Harry leaned forward and picked the cordless up off the table and saw it said Number Withheld. He hesitated then answered, ‘Kipling residence, Harry Kipling speaking.’
It wasn’t his father-in-law, but another elderly-sounding man who spoke with a soft, measured American drawl.
‘Good afternoon, sir,’ the man said, consummately polite. ‘I apologize for intruding on your Sunday, but I understand you own a painting that is a good copy of one by the French artist Jean-Honoré Fragonard. Would I be correct?’
‘Who am I speaking to?’ Harry asked.
‘I’m calling on behalf of my employer, who is a major collector of works of art from this period. He would be interested in making you an offer for a private sale – such a sale would save you the very costly fees of an auction house.’

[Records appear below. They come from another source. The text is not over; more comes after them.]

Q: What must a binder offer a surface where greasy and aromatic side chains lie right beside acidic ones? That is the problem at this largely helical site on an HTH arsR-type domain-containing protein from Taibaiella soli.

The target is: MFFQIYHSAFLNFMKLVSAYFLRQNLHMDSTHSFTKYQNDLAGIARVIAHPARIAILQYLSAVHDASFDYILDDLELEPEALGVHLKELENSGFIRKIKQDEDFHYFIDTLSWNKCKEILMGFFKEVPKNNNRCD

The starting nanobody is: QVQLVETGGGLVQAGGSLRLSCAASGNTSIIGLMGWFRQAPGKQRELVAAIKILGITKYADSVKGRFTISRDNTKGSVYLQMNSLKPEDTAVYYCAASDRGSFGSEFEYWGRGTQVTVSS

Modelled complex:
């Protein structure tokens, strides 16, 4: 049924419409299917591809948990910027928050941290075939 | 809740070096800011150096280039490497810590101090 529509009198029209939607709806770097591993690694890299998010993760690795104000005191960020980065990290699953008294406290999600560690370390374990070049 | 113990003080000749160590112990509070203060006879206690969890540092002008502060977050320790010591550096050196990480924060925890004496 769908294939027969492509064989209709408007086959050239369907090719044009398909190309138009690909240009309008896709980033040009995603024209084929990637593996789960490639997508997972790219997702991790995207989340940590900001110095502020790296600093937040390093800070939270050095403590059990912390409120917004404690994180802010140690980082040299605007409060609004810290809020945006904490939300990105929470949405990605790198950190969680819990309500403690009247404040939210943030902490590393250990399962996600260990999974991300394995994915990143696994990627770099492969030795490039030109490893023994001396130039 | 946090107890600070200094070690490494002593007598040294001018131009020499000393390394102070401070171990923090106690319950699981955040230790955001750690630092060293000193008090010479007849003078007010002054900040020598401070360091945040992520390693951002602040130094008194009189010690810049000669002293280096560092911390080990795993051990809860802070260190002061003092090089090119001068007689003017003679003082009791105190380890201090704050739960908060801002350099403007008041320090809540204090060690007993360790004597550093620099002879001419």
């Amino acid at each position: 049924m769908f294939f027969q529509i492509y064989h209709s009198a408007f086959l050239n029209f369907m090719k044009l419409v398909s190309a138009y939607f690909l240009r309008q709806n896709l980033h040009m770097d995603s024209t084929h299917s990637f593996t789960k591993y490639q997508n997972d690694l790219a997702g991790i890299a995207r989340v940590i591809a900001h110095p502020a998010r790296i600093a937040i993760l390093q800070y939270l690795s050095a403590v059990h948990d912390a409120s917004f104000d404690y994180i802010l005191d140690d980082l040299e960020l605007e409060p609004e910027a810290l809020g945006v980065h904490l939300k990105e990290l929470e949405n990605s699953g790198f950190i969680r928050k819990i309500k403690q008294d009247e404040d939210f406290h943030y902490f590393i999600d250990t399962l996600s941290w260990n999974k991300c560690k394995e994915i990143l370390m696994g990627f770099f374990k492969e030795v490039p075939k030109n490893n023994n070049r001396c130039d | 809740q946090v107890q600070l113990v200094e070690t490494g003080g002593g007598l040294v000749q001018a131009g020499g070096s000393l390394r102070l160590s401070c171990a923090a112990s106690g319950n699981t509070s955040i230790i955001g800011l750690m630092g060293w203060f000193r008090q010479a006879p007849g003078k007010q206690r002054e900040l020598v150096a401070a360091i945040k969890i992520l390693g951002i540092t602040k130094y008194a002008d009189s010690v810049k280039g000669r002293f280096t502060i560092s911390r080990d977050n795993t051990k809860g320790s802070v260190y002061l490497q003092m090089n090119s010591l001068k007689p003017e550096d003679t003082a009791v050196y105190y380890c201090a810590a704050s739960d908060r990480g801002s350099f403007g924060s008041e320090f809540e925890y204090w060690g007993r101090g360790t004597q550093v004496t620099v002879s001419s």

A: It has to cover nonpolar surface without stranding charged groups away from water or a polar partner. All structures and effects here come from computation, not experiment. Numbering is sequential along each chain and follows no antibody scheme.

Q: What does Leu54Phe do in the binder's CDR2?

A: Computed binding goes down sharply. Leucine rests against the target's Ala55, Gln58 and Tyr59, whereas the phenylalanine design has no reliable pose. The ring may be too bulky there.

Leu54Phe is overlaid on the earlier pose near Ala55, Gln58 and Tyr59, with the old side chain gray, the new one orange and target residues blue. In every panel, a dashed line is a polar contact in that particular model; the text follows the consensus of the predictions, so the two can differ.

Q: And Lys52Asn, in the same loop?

‘And what makes you think I might be interested in selling, even supposing I have such a painting?’
‘Mr Kipling, my employer saw you with this picture on Antiques Roadshow. He is willing to make you a very generous offer, given that the painting is almost certainly a fake.’
‘Really?’ Harry sounded more belligerent than he had intended. ‘Exactly how generous?’ He put the phone onto loudspeaker so Freya could hear.
‘I’m instructed to offer you the sum of fifty thousand pounds.’
Harry caught Freya’s frown. ‘You are joking?’ he replied.
‘Mr Kipling, I am deadly serious. If the picture is a fake, it would be worth, at very best, a few hundred pounds – and that much only if you were lucky. I appreciate that if it did turn out to be original, then it would be worth many multiples of that sum. But really, do you seriously believe something you bought from a car boot sale could be genuine?’